PCAnywhere: PCAnywhere is a commercial software product used for remote control of Microsoft Windows operating systems. Although PCAnywhere sessions can be encrypted, the product does not provide all of the authentication and auditing features required by MUSC's security policies. MUSC's VPN service, still several weeks away from general availability, will provide a secure alternative.

B. Perimeter Network Migration Strategy

When the Perimeter Network infrastructure is in place, we will begin fully implementing the Firewall Policy as follows. Initially, the Perimeter Network will be empty, and all servers with existing firewall rules will still be on the Internal Network. We will work with the System Administrator of each Server to complete the steps outlined in the Firewall Procedures document, including scheduling of vulnerability assessment and configuration of remote event logging. If and only if these steps are completed, will the Server will be re-addressed onto the Perimeter Network.
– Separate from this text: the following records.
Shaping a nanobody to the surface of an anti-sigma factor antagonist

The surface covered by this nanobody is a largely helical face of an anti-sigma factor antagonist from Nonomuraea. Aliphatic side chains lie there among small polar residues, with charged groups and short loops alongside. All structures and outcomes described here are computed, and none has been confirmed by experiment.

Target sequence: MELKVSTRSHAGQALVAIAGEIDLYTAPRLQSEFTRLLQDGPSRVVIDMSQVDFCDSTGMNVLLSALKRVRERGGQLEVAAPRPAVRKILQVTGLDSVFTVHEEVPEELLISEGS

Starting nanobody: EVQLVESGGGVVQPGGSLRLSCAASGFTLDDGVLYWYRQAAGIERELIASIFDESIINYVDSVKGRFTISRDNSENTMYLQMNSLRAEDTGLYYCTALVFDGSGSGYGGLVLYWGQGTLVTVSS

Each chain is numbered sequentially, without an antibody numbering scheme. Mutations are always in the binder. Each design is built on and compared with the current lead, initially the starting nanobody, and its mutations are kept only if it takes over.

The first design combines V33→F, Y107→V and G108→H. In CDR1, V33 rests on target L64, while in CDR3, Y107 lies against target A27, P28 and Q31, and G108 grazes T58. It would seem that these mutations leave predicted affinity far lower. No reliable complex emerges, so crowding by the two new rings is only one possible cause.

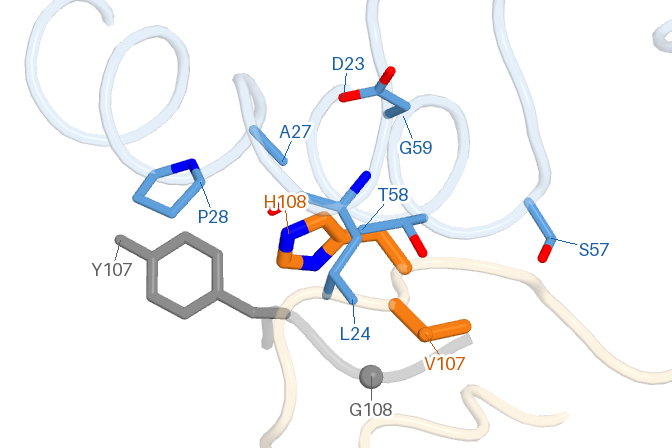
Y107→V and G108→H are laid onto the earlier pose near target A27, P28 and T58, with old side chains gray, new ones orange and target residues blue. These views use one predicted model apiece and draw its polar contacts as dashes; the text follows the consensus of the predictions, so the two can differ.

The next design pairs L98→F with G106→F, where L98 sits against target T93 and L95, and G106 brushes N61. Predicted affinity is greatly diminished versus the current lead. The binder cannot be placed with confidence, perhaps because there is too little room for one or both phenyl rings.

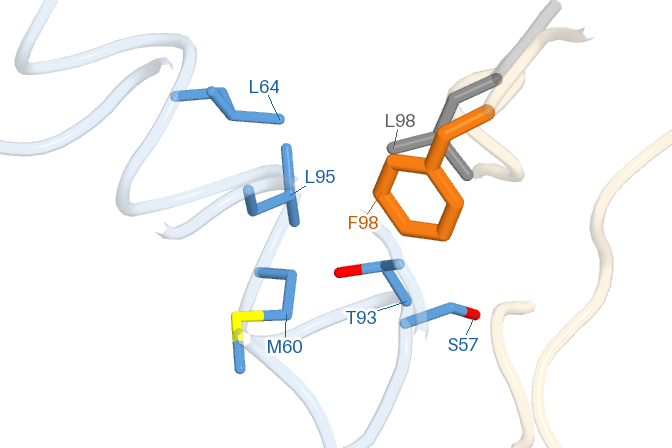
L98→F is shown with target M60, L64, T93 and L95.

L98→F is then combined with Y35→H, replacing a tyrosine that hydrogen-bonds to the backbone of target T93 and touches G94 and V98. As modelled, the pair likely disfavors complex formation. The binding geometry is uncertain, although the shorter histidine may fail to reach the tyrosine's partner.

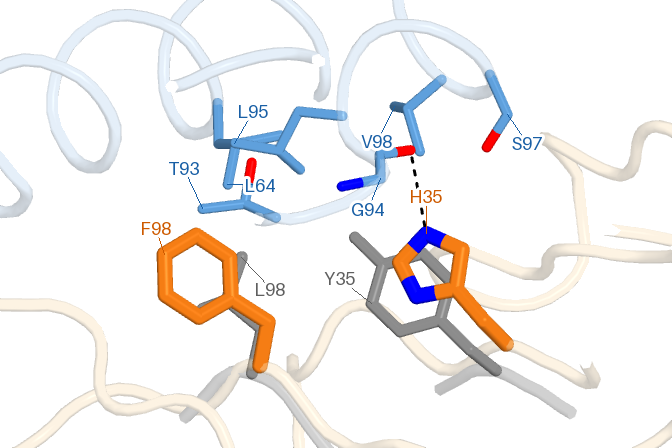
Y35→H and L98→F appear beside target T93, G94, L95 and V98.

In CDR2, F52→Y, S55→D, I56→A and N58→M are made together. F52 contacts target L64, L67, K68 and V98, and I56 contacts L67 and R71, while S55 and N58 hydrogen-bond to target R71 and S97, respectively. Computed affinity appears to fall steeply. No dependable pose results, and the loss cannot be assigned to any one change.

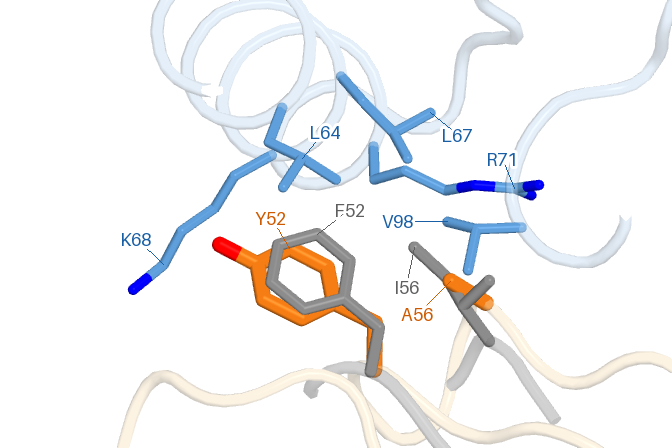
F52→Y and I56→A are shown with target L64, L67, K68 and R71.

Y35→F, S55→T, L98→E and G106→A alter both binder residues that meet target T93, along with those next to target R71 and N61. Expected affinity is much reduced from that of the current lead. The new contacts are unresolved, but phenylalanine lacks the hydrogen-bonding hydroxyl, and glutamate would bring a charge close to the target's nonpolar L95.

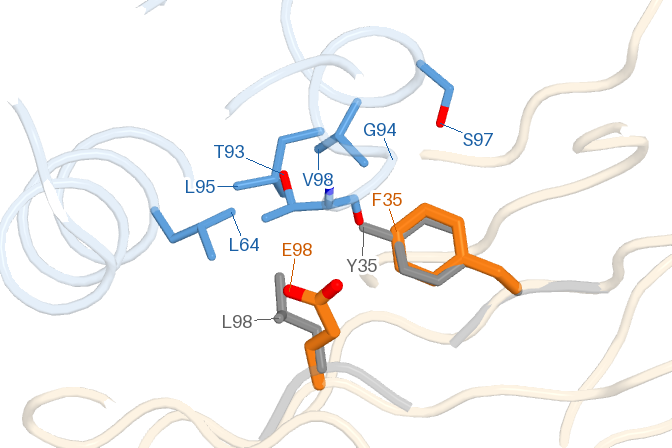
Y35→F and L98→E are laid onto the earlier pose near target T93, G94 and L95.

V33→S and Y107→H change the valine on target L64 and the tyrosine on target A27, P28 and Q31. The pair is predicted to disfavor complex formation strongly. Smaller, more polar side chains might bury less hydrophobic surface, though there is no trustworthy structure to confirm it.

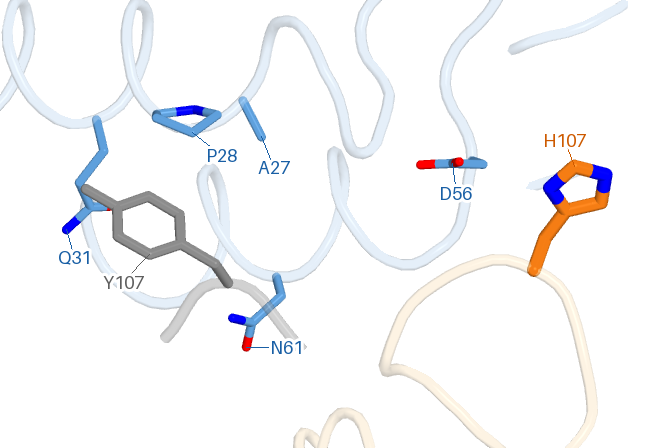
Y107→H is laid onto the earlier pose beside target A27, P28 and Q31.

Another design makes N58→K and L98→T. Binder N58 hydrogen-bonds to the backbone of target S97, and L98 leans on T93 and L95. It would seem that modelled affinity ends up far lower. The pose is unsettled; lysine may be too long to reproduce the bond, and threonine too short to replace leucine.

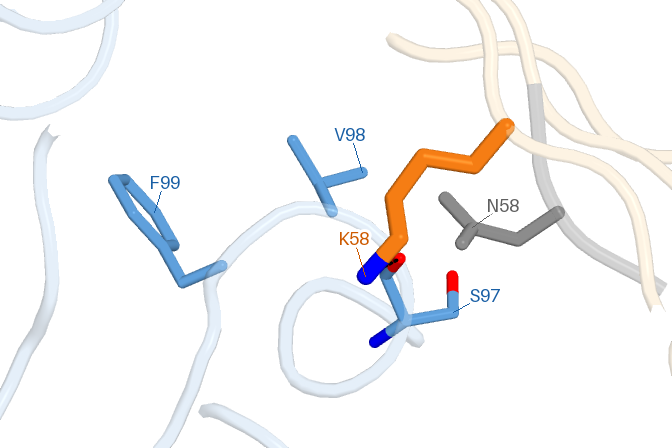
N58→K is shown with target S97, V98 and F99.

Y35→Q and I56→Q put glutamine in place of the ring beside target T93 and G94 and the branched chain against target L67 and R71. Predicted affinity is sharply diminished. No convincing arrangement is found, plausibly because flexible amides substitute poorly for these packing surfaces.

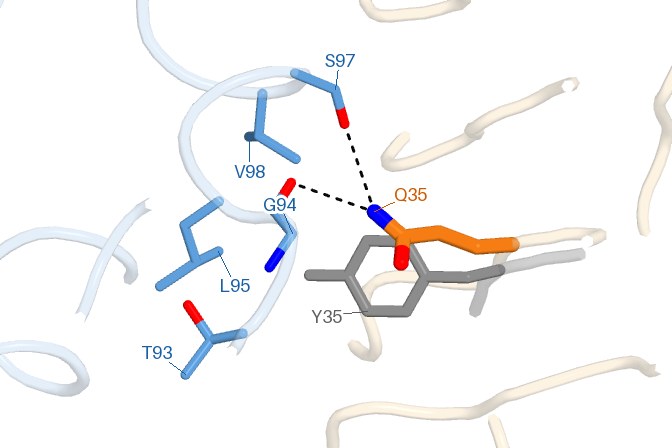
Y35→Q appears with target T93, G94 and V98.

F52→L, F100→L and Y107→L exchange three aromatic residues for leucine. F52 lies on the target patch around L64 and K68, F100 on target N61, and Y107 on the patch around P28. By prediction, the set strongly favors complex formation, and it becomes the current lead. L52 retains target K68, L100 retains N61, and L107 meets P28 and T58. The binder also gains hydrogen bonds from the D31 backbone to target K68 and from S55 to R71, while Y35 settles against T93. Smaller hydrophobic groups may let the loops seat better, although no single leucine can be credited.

Any Server which cannot meet, or whose System Administrator does not wish to meet, the requirements for the Perimeter Network, will not be permitted to continue to accept incoming connections from the Internet. Workarounds for any such cases which arise will need to be identified. For example, a Server on the Internal Network which requires remote administration via ssh, but which for one reason or another cannot or should not be re-addressed onto the Perimeter Network, may need to be reached indirectly, through a Server on the Perimeter Network. It is expected that the new VPN Server, which will be located on the Perimeter Network, can mediate many of these types of connections.

Some current Servers may have split personality problems, which the introduction of the Perimeter Network will reveal. For example, a particular Server might provide Web services to remote users on the Internet, so it must be moved to the Perimeter Network. That same Server might also provide file or database storage services for sensitive internal information, so it must stay on the Internal Network. Since no server can be on both networks, the two services will need to be re-engineered, e.g. distributed onto separate hardware.